Interesting article, John. Thanks.
Although vanity presses have been around a long time, it's really early days for POD and other new technologies which could have a real effect. Hard to say which way it's going to go, but it does seem possible that there may be more niche markets better served, more specialization.

I do think we should be just as wary of editors and publishers as the arbiters of what's good as we are of professors and literary critics being the arbiters of what's art.

But there does need to be some kind of vetting.

I've been kicking around 'peer review' ideas. For example, the Crime Writers of Canada now gives out an award for best unpublished manuscript - we've pretty much copied the British version (I'm not sure if the MWA has one) and then we leave it up to the writer to try and find an agent and a publisher. So, we think there's some value in the peer review, in putting, "Winner of the best unpublished manuscript," on it before sending it to agents. I wonder if there's any value in putting something like that on a book itself and making it directly available for sale?

What about the Crimespace Anthology? Have an area where members can post short stories, flash fiction, whatever, and members can vote which stories they like best.
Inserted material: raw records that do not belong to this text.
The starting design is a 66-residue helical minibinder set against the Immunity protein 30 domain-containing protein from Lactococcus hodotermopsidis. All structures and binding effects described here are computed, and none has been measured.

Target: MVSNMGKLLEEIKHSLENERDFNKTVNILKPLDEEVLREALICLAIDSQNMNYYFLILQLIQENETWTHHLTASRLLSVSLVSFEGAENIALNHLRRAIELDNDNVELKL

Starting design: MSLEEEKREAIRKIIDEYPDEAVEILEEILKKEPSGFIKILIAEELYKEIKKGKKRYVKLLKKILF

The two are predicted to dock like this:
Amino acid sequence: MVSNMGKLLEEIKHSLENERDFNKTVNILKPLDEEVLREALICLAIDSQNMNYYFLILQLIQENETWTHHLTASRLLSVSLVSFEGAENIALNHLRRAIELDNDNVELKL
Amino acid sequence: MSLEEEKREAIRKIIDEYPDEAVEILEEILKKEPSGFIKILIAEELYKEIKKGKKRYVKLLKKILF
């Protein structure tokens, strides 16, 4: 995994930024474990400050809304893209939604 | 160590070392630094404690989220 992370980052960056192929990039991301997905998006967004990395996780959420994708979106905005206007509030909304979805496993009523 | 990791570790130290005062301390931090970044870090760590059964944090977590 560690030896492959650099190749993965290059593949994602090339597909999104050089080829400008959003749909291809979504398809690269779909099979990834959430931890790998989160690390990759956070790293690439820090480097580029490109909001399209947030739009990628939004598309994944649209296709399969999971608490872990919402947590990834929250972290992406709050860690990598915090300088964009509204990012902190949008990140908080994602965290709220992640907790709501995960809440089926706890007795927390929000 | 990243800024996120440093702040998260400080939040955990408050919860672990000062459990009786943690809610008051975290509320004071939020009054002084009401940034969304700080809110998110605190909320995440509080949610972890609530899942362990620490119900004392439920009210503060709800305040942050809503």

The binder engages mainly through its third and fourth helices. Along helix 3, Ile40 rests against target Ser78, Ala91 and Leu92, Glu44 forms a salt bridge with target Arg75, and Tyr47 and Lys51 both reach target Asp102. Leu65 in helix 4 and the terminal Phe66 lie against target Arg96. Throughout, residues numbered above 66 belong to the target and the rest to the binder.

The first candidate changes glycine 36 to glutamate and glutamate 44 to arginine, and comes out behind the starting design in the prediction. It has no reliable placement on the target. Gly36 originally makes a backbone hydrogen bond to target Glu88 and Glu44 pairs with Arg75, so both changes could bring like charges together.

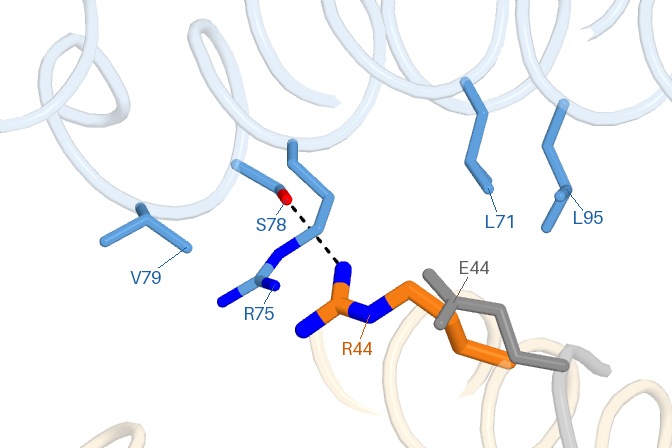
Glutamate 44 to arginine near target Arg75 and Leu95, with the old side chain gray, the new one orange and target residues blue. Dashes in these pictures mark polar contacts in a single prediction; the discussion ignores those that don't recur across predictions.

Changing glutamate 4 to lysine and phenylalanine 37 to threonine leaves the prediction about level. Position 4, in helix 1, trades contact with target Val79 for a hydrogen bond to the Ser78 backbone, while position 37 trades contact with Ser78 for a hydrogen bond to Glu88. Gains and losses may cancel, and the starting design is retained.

Take the top ten and put them in a book sold through iUuniverse or Booksurge, or whatever and also through e-book sellers.

It wouldn't exactly be self-published because it will have gone through a vetting process.
I think a Crimespace Anthology of short stories is a great idea. Not so sure about the peer review thing...

It might end up being nothing more than a popularity contest, with people soliciting votes from their friends. Call me cynical, I guess.

However, we might be able to garner interest from a real publisher for a short story anthology, if we could talk a couple of traditionally published members into acting as editors.
An anthology would be cool. But would it be weighted heavily toward hard-boiled and noir? Some of us don't write that.
Hi Pepper. We could probably come up with some sort of theme, and then include any and all subgenres.
If there is a way to make submissions anonymous, that would solve the popularity problem.
An anthology sounds like fun. I hereby offer my services with the layout of the book if such a project is undertaken. I have some experience with InDesign and Quark Xpress.
We should really clear this with Daniel if it's to be a Crimespace project.

I'm certainly willing to work on it.

I guess we could also open up cover design to a vote by the community if people want to submit some.
It's really the non-traditional aspects of an anthology that I'm interested in.

There's been so much press about online communities - and Crimespace is a very good one - that a community-driven project would likely be an angle (call it a gimmick if you want) that could get some media attention.

But it's also valid. We have a good community here and there's the potential to do something new and different.

You're right, it wouldn't work too well if it became a popularlity contest - poor Loomis no one would vote for him no matter how good his story is (I don't really have to point out I'm kidding, do I?) and I was thinking we could just treat people like adults. There may be a way to post the stories anonymously, but if a few people were determined to screw it up, I guess they could.

If people were interested in this and we got it going fairly soon we could have it finished to launch at Bouchercon in Indianapolis in October - could be a great party.
Sounds like fun, John. Maybe you should start a thread to see if there's enough interest to get it going.
By now it's too mainstream to call Triple Crown self-published, but Vickie Stringer is probably the most successful self-published author.